• Cory Morrison

Understanding empathy with autism

Updated: Nov 25

Empathy skills and processing emotions

People with autism can struggle to experience or express empathy in the same way other people do.

It is not that autistic people lack emotion, but it is more a lag in skills. According to Verywellhealth, people on the spectrum may not always pick up on feelings, know what a person wants, or understand their own emotional experiences and link them to another person's feelings.

Empathy with Autism
(Photo credit: Domingo Alvarez E on Unsplash)

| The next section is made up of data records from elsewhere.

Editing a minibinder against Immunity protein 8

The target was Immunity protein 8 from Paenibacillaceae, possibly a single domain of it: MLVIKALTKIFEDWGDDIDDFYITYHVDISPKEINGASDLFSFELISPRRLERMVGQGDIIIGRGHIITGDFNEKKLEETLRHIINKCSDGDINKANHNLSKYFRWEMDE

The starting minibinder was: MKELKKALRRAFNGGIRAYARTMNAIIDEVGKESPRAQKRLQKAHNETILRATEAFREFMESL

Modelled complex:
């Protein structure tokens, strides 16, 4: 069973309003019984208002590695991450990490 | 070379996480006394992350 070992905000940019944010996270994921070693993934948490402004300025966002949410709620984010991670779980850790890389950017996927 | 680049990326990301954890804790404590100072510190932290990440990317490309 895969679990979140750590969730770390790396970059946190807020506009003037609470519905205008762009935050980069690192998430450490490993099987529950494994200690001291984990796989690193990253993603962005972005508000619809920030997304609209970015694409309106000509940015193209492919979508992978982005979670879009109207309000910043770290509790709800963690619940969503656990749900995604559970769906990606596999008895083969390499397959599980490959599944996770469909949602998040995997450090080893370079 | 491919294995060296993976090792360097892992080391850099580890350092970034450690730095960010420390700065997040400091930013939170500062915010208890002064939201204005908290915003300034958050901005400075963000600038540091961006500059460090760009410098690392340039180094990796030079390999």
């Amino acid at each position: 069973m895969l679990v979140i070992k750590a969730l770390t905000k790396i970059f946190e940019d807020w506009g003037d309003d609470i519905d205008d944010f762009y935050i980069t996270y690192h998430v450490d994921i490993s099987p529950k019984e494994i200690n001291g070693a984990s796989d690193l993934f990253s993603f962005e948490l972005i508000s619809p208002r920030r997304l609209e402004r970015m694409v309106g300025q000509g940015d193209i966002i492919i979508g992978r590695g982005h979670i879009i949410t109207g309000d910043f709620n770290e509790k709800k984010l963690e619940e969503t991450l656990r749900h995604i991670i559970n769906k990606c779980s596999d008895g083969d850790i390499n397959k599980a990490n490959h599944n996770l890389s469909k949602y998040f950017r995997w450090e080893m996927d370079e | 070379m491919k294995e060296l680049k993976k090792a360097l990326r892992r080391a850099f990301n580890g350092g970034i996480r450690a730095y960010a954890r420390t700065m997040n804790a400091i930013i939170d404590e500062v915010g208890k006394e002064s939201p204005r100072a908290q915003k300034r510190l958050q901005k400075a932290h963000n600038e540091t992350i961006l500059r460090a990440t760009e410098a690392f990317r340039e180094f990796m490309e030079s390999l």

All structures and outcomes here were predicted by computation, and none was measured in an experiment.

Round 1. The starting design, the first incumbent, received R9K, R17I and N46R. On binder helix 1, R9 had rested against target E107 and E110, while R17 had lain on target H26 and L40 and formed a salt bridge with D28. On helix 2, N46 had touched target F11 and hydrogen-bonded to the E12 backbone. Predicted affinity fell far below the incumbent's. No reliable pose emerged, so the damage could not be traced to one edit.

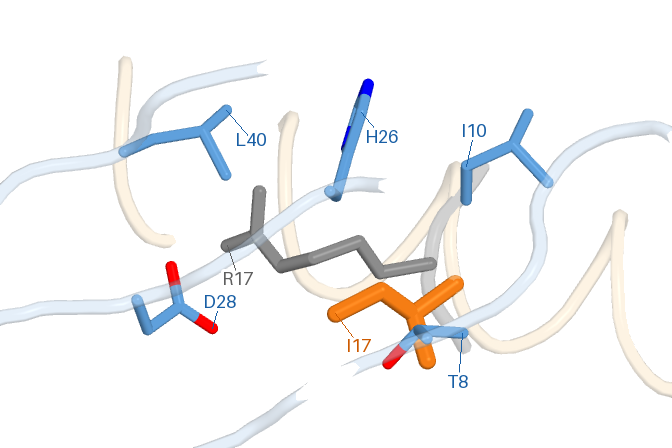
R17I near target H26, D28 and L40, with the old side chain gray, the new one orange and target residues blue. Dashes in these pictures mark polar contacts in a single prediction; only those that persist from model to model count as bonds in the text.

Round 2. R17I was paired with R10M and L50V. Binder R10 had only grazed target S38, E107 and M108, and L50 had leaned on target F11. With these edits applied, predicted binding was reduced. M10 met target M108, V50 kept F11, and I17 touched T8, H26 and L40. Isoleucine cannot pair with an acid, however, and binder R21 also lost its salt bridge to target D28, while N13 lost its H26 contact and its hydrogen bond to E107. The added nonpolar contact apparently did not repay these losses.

Psychology Today suggests that people with autism can process situations slower than other people. There may be a delay between getting information and making sense of it. Also, their faces could appear still after others have changed their emotions.

Responding example

Person A plays a video game in his room. Person A's mother comes in and says, "Person A, your brother got sick in the car."

Empathy delay:
Person A says, "Oh, okay." Person A keeps playing the game. It's not until he looks at his brother's pale face and understands how scary vomiting in public can be that he feels and expresses sorrow.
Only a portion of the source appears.